ABOUT THIS EXERCISE
Return all the lines below exactly. Any picture among them is omitted.

(Items from a data source)
▬▬▬
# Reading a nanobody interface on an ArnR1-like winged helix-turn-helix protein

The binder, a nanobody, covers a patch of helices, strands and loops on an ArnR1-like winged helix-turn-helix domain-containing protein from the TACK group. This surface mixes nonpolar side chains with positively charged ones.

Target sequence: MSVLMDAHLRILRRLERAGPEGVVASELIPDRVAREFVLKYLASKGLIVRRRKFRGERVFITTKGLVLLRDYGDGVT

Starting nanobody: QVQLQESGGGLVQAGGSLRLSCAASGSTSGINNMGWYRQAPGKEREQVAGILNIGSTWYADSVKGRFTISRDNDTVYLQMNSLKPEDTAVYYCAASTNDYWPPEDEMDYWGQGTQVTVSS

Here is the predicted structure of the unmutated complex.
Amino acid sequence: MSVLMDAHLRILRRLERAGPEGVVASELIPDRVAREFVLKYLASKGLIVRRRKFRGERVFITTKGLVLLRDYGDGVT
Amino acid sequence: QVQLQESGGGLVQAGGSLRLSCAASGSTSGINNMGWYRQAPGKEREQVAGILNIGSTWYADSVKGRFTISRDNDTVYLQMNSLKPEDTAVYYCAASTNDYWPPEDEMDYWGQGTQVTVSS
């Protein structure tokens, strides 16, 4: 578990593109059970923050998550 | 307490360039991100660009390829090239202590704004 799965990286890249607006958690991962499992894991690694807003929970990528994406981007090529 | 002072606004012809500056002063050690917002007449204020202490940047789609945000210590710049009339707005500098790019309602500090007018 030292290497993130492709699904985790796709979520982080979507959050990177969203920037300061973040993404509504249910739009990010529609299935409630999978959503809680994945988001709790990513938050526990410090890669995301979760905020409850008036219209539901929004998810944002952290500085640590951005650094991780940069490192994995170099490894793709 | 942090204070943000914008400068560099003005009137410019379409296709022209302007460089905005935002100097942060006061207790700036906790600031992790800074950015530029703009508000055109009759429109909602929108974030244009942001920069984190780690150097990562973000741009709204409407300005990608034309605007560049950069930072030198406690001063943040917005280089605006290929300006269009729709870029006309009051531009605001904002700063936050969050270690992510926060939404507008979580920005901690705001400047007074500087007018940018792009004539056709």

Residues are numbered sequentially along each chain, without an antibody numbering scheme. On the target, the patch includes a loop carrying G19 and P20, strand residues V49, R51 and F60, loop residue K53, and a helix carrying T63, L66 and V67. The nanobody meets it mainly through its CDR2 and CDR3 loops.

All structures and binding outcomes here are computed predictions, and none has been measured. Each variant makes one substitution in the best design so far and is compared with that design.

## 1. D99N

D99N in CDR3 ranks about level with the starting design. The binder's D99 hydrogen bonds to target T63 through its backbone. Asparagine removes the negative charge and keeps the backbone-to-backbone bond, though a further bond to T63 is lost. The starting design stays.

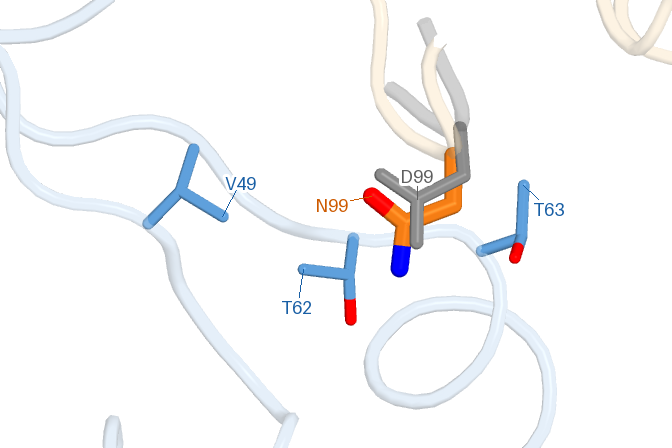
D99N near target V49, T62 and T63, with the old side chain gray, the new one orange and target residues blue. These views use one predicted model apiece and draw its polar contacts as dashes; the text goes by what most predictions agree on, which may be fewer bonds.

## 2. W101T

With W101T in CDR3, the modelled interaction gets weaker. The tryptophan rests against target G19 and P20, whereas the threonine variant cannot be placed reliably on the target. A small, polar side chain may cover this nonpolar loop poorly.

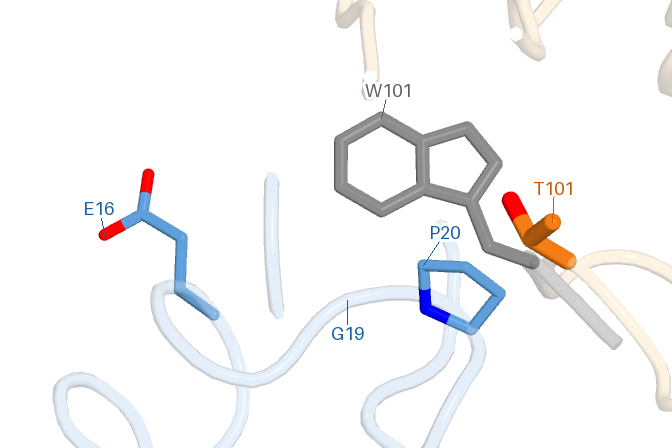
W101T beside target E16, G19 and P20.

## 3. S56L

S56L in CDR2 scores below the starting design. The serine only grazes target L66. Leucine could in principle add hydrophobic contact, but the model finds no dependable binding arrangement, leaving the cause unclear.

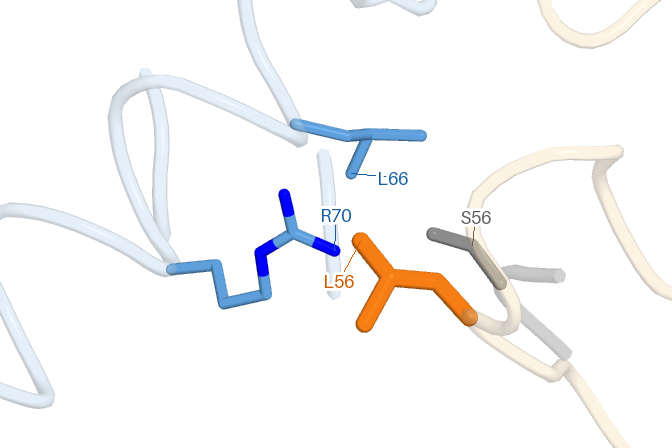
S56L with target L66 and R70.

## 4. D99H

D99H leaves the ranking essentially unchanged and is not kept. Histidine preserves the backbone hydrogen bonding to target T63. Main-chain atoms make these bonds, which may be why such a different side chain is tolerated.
▬▬▬
WRITTEN ANSWER
# Reading a nanobody interface on an ArnR1-like winged helix-turn-helix protein

The binder, a nanobody, covers a patch of helices, strands and loops on an ArnR1-like winged helix-turn-helix domain-containing protein from the TACK group. This surface mixes nonpolar side chains with positively charged ones.

Target sequence: MSVLMDAHLRILRRLERAGPEGVVASELIPDRVAREFVLKYLASKGLIVRRRKFRGERVFITTKGLVLLRDYGDGVT

Starting nanobody: QVQLQESGGGLVQAGGSLRLSCAASGSTSGINNMGWYRQAPGKEREQVAGILNIGSTWYADSVKGRFTISRDNDTVYLQMNSLKPEDTAVYYCAASTNDYWPPEDEMDYWGQGTQVTVSS

Here is the predicted structure of the unmutated complex.
Amino acid sequence: MSVLMDAHLRILRRLERAGPEGVVASELIPDRVAREFVLKYLASKGLIVRRRKFRGERVFITTKGLVLLRDYGDGVT
Amino acid sequence: QVQLQESGGGLVQAGGSLRLSCAASGSTSGINNMGWYRQAPGKEREQVAGILNIGSTWYADSVKGRFTISRDNDTVYLQMNSLKPEDTAVYYCAASTNDYWPPEDEMDYWGQGTQVTVSS
């Protein structure tokens, strides 16, 4: 578990593109059970923050998550 | 307490360039991100660009390829090239202590704004 799965990286890249607006958690991962499992894991690694807003929970990528994406981007090529 | 002072606004012809500056002063050690917002007449204020202490940047789609945000210590710049009339707005500098790019309602500090007018 030292290497993130492709699904985790796709979520982080979507959050990177969203920037300061973040993404509504249910739009990010529609299935409630999978959503809680994945988001709790990513938050526990410090890669995301979760905020409850008036219209539901929004998810944002952290500085640590951005650094991780940069490192994995170099490894793709 | 942090204070943000914008400068560099003005009137410019379409296709022209302007460089905005935002100097942060006061207790700036906790600031992790800074950015530029703009508000055109009759429109909602929108974030244009942001920069984190780690150097990562973000741009709204409407300005990608034309605007560049950069930072030198406690001063943040917005280089605006290929300006269009729709870029006309009051531009605001904002700063936050969050270690992510926060939404507008979580920005901690705001400047007074500087007018940018792009004539056709």

Residues are numbered sequentially along each chain, without an antibody numbering scheme. On the target, the patch includes a loop carrying G19 and P20, strand residues V49, R51 and F60, loop residue K53, and a helix carrying T63, L66 and V67. The nanobody meets it mainly through its CDR2 and CDR3 loops.

All structures and binding outcomes here are computed predictions, and none has been measured. Each variant makes one substitution in the best design so far and is compared with that design.

## 1. D99N

D99N in CDR3 ranks about level with the starting design. The binder's D99 hydrogen bonds to target T63 through its backbone. Asparagine removes the negative charge and keeps the backbone-to-backbone bond, though a further bond to T63 is lost. The starting design stays.

D99N near target V49, T62 and T63, with the old side chain gray, the new one orange and target residues blue. These views use one predicted model apiece and draw its polar contacts as dashes; the text goes by what most predictions agree on, which may be fewer bonds.

## 2. W101T

With W101T in CDR3, the modelled interaction gets weaker. The tryptophan rests against target G19 and P20, whereas the threonine variant cannot be placed reliably on the target. A small, polar side chain may cover this nonpolar loop poorly.

W101T beside target E16, G19 and P20.

## 3. S56L

S56L in CDR2 scores below the starting design. The serine only grazes target L66. Leucine could in principle add hydrophobic contact, but the model finds no dependable binding arrangement, leaving the cause unclear.

S56L with target L66 and R70.

## 4. D99H

D99H leaves the ranking essentially unchanged and is not kept. Histidine preserves the backbone hydrogen bonding to target T63. Main-chain atoms make these bonds, which may be why such a different side chain is tolerated.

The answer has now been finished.